WESTWOOD (CBSLA.com) — Gov. Jerry Brown Tuesday headlined a rally in Westwood to ask college students to support his tax hike initiative, which he claims would prevent more budget cuts to schools and universities.
The governor presented his case for Proposition 30 at the University of California-Los Angeles, where many students have suffered through whopping tuition and fee increases over the last four years.
"Proposition 30 is an opportunity for the people themselves, not only to fix California, but to send a message to the rest of the country that we as a people can invest together in our schools, in our community colleges, and in the great University of California," said Brown.
Under Brown's Nov. ballot measure, sales tax for Californians would increase by a quarter-cent for four years and the income tax would rise for those who earn more than $250,000.
Some of the revenue from the tax hike would then go to schools under Proposition 98.
Senior Jonathan Bash, a political science major at UCLA, said Brown's argument was persuasive.
"I've seen my tuition almost double. I'm already $20,000 in debt, and I have a year to go. This is one way we can prevent fee increases. It's going to go up 20 percent if we don't do anything," said Bash.
Aaron McLear, a consultant for the "No on 30" campaign, said Brown's proposition is built on a false premise.
He said there's no guarantee the extra revenue from higher taxes will go to schools and colleges.
"The idea that the governor, the legislative leaders, and the unions are holding a gun to voters' heads saying, 'This may not provide any more money to schools, but if you don't vote for this, we'll ruin the schools…' People don't like that message," said McLear.
Brown, however, had more to worry about than his opposition.
Apathetic students, for example, who said they're so busy, they don't have time to look at ballot propositions.
"I look at Facebook more than I would look at…I don't know the last time I watched the evening news," said Katrina Dimaano.

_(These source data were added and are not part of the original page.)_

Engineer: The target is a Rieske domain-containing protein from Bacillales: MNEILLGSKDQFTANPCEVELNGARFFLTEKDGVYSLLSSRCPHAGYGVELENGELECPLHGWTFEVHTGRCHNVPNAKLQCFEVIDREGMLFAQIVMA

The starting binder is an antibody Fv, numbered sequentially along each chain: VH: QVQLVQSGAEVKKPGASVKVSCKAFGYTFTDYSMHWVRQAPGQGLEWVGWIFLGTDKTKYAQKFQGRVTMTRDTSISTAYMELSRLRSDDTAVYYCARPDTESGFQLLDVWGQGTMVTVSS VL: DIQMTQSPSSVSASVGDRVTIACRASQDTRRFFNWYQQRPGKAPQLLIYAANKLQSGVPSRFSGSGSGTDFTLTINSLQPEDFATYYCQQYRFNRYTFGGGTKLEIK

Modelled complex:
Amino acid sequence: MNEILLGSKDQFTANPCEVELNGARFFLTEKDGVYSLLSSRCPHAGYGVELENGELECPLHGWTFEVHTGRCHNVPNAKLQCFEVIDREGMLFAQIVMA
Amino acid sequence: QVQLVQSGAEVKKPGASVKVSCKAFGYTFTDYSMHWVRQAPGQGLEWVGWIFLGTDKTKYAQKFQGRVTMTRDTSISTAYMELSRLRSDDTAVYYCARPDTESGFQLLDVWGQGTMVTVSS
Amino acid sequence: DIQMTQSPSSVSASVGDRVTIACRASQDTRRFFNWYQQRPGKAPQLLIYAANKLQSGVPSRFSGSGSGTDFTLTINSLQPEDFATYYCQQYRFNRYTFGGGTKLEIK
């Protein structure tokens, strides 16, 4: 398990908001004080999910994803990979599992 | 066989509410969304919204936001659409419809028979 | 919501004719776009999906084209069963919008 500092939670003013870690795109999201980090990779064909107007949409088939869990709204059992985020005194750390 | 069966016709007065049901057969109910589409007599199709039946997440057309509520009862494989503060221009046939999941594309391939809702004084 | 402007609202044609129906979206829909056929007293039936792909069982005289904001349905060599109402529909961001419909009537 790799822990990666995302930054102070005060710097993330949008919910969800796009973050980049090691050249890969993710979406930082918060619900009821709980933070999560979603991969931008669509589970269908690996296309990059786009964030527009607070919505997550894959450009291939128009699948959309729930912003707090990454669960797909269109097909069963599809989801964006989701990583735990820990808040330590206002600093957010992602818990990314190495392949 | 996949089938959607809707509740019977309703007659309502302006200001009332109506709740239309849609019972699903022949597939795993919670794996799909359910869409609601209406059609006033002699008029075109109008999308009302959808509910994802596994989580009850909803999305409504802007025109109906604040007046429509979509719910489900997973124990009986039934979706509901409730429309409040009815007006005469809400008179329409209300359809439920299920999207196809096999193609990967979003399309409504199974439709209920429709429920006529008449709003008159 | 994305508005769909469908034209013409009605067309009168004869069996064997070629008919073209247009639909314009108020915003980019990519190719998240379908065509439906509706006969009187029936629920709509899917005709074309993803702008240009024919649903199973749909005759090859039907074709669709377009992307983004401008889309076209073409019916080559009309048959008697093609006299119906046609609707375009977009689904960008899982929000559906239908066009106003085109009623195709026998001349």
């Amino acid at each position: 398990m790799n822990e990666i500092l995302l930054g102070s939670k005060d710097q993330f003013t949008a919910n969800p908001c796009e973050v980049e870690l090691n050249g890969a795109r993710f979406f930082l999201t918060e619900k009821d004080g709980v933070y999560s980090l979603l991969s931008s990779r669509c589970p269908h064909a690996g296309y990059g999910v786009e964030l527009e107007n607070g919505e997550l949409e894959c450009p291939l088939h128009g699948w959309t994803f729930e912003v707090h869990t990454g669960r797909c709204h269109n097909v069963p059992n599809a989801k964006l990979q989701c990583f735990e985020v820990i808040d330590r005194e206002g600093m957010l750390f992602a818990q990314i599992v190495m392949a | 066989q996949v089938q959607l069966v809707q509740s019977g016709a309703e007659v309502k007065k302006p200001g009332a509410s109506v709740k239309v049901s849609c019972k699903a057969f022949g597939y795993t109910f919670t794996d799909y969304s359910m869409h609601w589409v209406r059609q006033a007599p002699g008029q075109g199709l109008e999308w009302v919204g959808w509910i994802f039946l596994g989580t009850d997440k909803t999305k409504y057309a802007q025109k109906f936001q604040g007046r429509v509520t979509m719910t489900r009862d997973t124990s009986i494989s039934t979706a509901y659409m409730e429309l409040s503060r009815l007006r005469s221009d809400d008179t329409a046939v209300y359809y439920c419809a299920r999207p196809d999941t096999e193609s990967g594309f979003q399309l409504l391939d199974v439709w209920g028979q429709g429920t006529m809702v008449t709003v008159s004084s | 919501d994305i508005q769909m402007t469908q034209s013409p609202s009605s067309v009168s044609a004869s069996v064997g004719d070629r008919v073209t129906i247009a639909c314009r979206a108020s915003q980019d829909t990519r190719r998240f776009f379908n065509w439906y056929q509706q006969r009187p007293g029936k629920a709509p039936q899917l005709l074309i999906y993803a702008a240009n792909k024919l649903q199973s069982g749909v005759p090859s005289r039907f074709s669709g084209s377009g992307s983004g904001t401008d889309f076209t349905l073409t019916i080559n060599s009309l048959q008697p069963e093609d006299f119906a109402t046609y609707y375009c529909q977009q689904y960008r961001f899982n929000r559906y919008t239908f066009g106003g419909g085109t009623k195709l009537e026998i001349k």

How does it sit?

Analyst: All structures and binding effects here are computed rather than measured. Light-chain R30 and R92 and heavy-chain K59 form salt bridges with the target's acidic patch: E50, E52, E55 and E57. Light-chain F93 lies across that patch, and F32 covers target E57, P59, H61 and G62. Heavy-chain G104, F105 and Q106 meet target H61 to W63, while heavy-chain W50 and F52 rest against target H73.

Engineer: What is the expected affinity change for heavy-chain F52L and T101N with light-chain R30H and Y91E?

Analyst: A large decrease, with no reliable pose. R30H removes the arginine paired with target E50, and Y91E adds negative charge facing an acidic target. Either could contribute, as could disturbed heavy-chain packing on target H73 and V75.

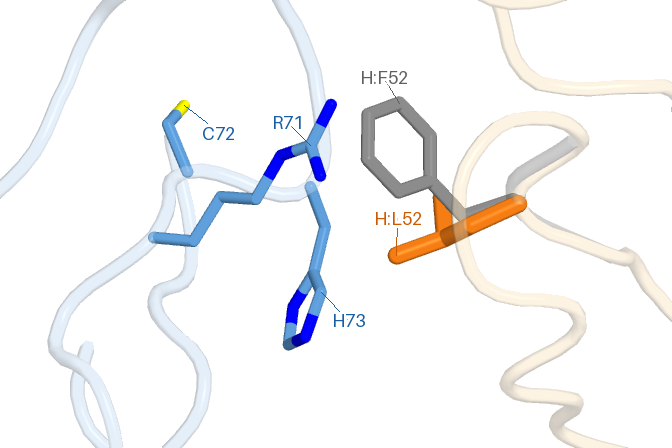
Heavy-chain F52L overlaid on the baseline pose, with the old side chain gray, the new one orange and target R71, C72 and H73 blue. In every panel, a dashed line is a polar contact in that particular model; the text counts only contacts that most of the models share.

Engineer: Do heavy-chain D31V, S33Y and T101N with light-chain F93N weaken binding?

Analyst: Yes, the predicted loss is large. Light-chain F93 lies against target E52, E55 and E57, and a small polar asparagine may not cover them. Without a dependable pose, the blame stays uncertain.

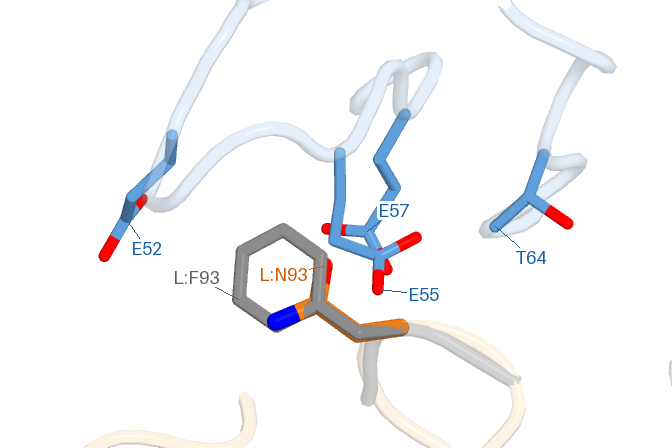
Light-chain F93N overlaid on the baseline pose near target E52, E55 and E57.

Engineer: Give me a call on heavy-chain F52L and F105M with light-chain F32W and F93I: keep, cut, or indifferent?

Brown responded to students like Dimaano, "My plea to you is don't be complacent. We can win. Proposition 30 can win. You can avoid the tuition hike if you get out…talk to people you know who may not be voting."
In recent weeks, Prop 30 has been taking fire from all sides, primarily in radio and television ads by the Howard Jarvis Taxpayers Association and the Proposition 38 campaign, a similar but competing measure.